Pelaksanaan kebijakan akan dikoordinasikan oleh Komite Pengembangan Kewirausahaan Nasional yang berada di bawah dan bertanggung jawab kepada Presiden. Dewan pengarah diketuai Menteri Koordinator Bidang Pemberdayaan Masyarakat, sedangkan Menteri UMKM menjadi ketua pelaksana.
Sejumlah kementerian lain juga terlibat agar pengembangan kewirausahaan dapat dilaksanakan secara terencana dan terpadu, bukan hanya menjadi tanggung jawab satu kementerian.
5. Pendanaan dapat digunakan untuk inkubasi dan akses pasar

Pendanaan program dapat berasal dari APBN, APBD, dan sumber sah lainnya. Pada tingkat daerah, anggaran dapat digunakan untuk inkubasi usaha, peningkatan kualitas pendamping, perluasan akses pasar, penguatan ekosistem, pembangunan sarana pendukung, dan pendataan wirausaha. Namun, Perpres ini tidak otomatis memberikan bantuan tunai atau pembiayaan kepada setiap pelaku usaha karena manfaatnya tetap bergantung pada program yang diselenggarakan kementerian dan pemerintah daerah.
Perpres Nomor 38 Tahun 2026 memberikan fondasi yang lebih jelas bagi pengembangan wirausaha dari tahap perencanaan hingga menjadi bisnis mapan. Keberhasilannya tetap ditentukan oleh kualitas program turunan, ketepatan penerima, kemampuan pendamping, dan kemudahan pelaku usaha memperoleh informasi.

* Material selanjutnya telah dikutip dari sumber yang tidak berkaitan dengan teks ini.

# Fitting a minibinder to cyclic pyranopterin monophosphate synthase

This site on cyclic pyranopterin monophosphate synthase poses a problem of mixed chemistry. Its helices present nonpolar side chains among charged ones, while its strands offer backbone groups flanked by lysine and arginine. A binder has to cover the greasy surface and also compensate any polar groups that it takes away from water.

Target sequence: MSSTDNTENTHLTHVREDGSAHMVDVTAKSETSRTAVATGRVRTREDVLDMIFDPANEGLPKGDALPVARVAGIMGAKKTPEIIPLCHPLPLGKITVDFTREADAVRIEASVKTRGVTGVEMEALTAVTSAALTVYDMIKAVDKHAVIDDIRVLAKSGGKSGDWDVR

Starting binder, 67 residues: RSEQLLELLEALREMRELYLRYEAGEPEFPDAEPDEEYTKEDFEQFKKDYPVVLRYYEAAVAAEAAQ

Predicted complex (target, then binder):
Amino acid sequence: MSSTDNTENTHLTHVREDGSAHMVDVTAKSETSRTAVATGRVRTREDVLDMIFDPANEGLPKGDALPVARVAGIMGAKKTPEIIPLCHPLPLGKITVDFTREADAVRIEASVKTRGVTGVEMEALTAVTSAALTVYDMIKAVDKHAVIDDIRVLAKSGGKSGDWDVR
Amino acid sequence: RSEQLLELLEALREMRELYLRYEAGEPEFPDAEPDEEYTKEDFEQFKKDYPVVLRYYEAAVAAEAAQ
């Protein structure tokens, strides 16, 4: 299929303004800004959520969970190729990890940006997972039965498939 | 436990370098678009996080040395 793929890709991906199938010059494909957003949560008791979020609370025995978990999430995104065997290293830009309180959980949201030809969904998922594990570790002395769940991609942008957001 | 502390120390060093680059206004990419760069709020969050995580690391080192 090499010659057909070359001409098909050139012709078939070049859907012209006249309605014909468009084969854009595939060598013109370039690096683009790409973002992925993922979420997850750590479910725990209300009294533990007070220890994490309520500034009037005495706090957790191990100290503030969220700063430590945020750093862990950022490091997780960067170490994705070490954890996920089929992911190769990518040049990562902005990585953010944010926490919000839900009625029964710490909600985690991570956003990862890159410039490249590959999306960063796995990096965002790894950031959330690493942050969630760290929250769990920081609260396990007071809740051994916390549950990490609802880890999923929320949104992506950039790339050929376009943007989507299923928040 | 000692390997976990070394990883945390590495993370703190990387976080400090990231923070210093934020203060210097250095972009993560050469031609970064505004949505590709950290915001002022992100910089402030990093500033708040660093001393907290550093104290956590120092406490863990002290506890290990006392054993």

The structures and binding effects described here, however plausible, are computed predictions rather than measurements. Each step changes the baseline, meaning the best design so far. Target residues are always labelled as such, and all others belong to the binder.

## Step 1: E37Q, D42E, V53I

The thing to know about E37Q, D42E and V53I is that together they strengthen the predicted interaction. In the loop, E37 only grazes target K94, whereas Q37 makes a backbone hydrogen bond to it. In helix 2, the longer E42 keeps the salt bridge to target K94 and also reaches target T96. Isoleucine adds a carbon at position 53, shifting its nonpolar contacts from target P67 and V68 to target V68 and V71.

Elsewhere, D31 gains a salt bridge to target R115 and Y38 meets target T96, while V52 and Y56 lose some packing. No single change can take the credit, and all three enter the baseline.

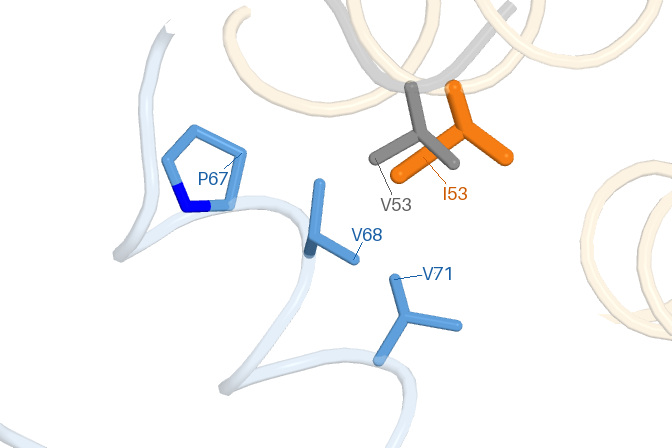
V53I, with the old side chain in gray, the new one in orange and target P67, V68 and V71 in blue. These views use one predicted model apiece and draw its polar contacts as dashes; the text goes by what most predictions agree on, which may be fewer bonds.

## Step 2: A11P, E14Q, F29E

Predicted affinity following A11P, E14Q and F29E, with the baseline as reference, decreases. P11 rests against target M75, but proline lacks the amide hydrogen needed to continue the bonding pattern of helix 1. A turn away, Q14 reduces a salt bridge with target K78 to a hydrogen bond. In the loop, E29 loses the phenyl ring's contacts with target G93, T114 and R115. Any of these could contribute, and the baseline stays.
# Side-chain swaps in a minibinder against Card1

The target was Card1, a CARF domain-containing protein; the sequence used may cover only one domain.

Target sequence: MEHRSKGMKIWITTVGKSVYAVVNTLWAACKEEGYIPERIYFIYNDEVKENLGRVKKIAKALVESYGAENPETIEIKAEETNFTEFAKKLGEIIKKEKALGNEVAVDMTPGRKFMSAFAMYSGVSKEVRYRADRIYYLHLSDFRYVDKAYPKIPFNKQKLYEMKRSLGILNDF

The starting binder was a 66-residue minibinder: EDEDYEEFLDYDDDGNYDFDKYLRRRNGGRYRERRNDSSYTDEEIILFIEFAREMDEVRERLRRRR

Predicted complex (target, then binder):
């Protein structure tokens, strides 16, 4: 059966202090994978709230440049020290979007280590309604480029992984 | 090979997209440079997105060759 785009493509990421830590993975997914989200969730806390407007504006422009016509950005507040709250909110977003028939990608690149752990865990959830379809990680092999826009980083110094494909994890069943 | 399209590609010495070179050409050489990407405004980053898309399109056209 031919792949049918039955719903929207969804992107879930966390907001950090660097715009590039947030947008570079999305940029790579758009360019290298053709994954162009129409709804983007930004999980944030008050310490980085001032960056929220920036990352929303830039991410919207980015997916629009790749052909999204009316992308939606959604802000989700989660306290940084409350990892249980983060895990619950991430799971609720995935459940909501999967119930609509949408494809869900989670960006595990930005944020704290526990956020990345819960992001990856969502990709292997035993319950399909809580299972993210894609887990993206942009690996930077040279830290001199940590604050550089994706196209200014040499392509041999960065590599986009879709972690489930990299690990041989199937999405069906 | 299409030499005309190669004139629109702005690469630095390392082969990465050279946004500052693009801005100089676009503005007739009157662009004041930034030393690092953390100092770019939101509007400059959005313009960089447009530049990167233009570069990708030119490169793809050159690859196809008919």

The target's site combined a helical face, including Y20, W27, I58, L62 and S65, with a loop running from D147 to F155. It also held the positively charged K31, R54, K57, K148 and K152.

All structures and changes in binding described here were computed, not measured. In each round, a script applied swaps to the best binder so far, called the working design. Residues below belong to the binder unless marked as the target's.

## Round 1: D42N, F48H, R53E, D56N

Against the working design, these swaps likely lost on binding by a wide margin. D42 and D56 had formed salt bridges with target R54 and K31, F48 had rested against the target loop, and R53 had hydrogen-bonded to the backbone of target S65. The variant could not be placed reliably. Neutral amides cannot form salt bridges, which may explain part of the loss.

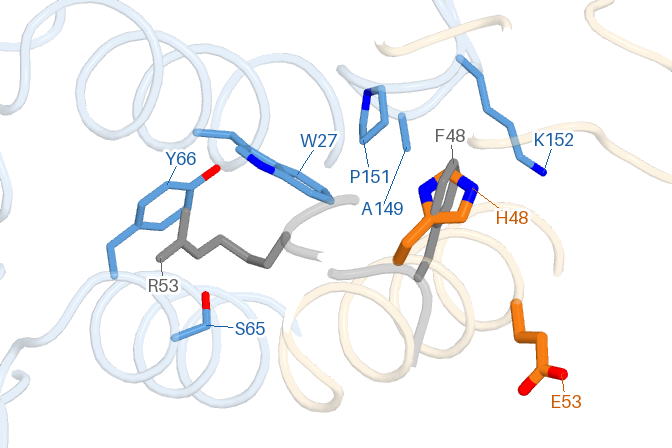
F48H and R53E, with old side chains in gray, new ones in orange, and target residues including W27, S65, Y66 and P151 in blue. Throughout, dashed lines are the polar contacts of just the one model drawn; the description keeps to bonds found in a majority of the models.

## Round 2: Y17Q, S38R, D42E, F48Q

Pelaku UMKM dan calon wirausaha perlu mengikuti kanal resmi Kementerian UMKM serta pemerintah daerah untuk mengetahui program inkubasi, pelatihan, pendataan, dan akses pasar yang tersedia. Hindari pihak yang menjanjikan bantuan otomatis hanya dengan mengatasnamakan Perpres tersebut.